From the numerical experiments and results, it can be concluded that the tournament-based hybrid algorithms stabilize the results of a complicated optimization problem than its parent algorithm with lesser computational costs (i.e., memory allocation, function evaluations, CPU times, etc.)

Fig. 9
figure 9

Sensitivity with respect to A

Fig. 10
figure 10

Sensitivity with respect to \(c_b\)

Fig. 11
figure 11

Sensitivity with respect to \(C_0\)

Fig. 12
figure 12

Sensitivity with respect to \(\beta _1\)

Fig. 13
figure 13

Sensitivity with respect to \(\theta _0\)

Fig. 14
figure 14

Sensitivity with respect to \(w_p\)

Fig. 15
figure 15

Sensitivity with respect to h

Fig. 16
figure 16

Sensitivity with respect to \(\alpha \)

9 Limitations and future research scope

Firstly, the proposed methodologies are based on advanced quantum-behaved particle swarm optimization (AQPSO/AGQPSO/GQPSO) and binary tournamenting process. In these methodologies, initially 4 swarms/populations (teams) are considered. Then in different rounds, populations are updated by (AQPSO/AGQPSO/GQPSO). So, there is no scope to compare the efficiencies of the methodologies with respect to convergence diagram. Besides, these methodologies work better with suitable swarm size with suitable generations.

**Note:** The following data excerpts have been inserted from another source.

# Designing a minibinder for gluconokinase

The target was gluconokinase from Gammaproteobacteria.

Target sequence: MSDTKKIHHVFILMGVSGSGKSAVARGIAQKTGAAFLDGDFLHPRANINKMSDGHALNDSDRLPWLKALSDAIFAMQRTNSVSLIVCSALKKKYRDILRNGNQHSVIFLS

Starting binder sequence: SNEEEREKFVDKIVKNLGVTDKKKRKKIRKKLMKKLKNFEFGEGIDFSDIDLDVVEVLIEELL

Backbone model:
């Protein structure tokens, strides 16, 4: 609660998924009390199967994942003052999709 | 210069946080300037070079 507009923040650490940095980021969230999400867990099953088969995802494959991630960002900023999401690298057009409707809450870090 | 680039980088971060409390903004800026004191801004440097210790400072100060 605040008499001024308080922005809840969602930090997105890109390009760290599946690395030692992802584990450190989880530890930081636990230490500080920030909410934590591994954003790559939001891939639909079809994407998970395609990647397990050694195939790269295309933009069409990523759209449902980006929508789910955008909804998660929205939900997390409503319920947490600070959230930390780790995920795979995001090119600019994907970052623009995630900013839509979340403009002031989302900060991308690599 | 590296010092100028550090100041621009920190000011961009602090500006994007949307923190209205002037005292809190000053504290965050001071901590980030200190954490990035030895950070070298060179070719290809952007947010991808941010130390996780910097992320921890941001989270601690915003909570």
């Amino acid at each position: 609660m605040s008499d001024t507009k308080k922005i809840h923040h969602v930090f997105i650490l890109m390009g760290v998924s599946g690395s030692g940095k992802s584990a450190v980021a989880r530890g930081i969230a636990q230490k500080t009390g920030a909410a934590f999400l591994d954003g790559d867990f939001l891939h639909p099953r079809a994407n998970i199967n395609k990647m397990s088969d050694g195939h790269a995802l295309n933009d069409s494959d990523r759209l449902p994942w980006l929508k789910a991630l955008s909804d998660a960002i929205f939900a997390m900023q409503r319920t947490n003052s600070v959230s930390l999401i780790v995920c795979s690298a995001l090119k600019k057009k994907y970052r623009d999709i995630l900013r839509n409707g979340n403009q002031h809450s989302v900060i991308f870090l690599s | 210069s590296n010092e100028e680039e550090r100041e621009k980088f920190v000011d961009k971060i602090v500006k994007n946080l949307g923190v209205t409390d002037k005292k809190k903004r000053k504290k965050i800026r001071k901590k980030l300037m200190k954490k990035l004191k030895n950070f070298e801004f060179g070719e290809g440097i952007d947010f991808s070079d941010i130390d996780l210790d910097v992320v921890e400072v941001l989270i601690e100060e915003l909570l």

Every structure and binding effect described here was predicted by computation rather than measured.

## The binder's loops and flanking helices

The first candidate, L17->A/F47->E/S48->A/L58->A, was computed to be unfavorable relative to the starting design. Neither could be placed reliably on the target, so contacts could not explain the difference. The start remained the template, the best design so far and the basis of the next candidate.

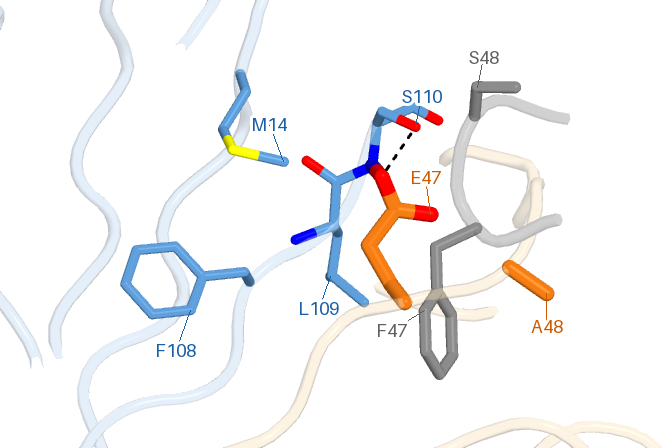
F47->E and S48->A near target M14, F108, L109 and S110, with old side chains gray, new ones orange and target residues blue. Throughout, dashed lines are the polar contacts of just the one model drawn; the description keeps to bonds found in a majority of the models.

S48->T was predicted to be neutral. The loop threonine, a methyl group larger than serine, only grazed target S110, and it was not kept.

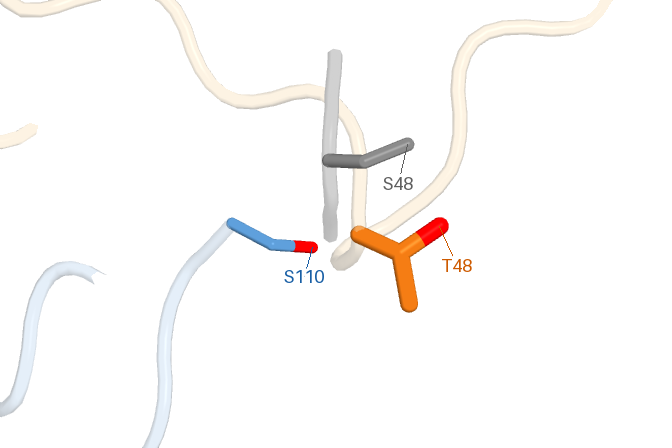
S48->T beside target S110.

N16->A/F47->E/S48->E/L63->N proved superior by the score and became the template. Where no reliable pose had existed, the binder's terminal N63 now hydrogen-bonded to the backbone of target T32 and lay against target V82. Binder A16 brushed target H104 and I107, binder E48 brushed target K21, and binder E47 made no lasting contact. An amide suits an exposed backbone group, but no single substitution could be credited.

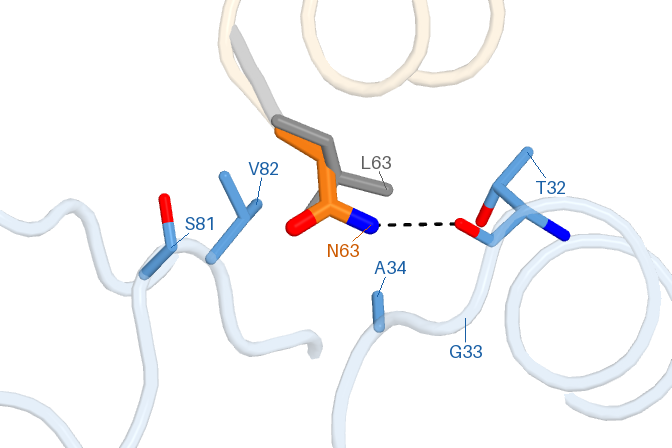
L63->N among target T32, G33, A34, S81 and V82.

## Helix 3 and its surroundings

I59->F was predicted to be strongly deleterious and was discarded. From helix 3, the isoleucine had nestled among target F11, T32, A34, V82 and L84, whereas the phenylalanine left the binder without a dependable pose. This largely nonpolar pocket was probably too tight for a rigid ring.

Further, this study can be extended by considering several realistic assumptions such as advance payment scheme, time-dependent production rate, time-dependent demand, trade credit facility, inflation, overtime production, etc. This model may also be extended to take interval-valued demand rate, defective rate and different inventory costs. Finally, anyone can extend this model by taking green production process.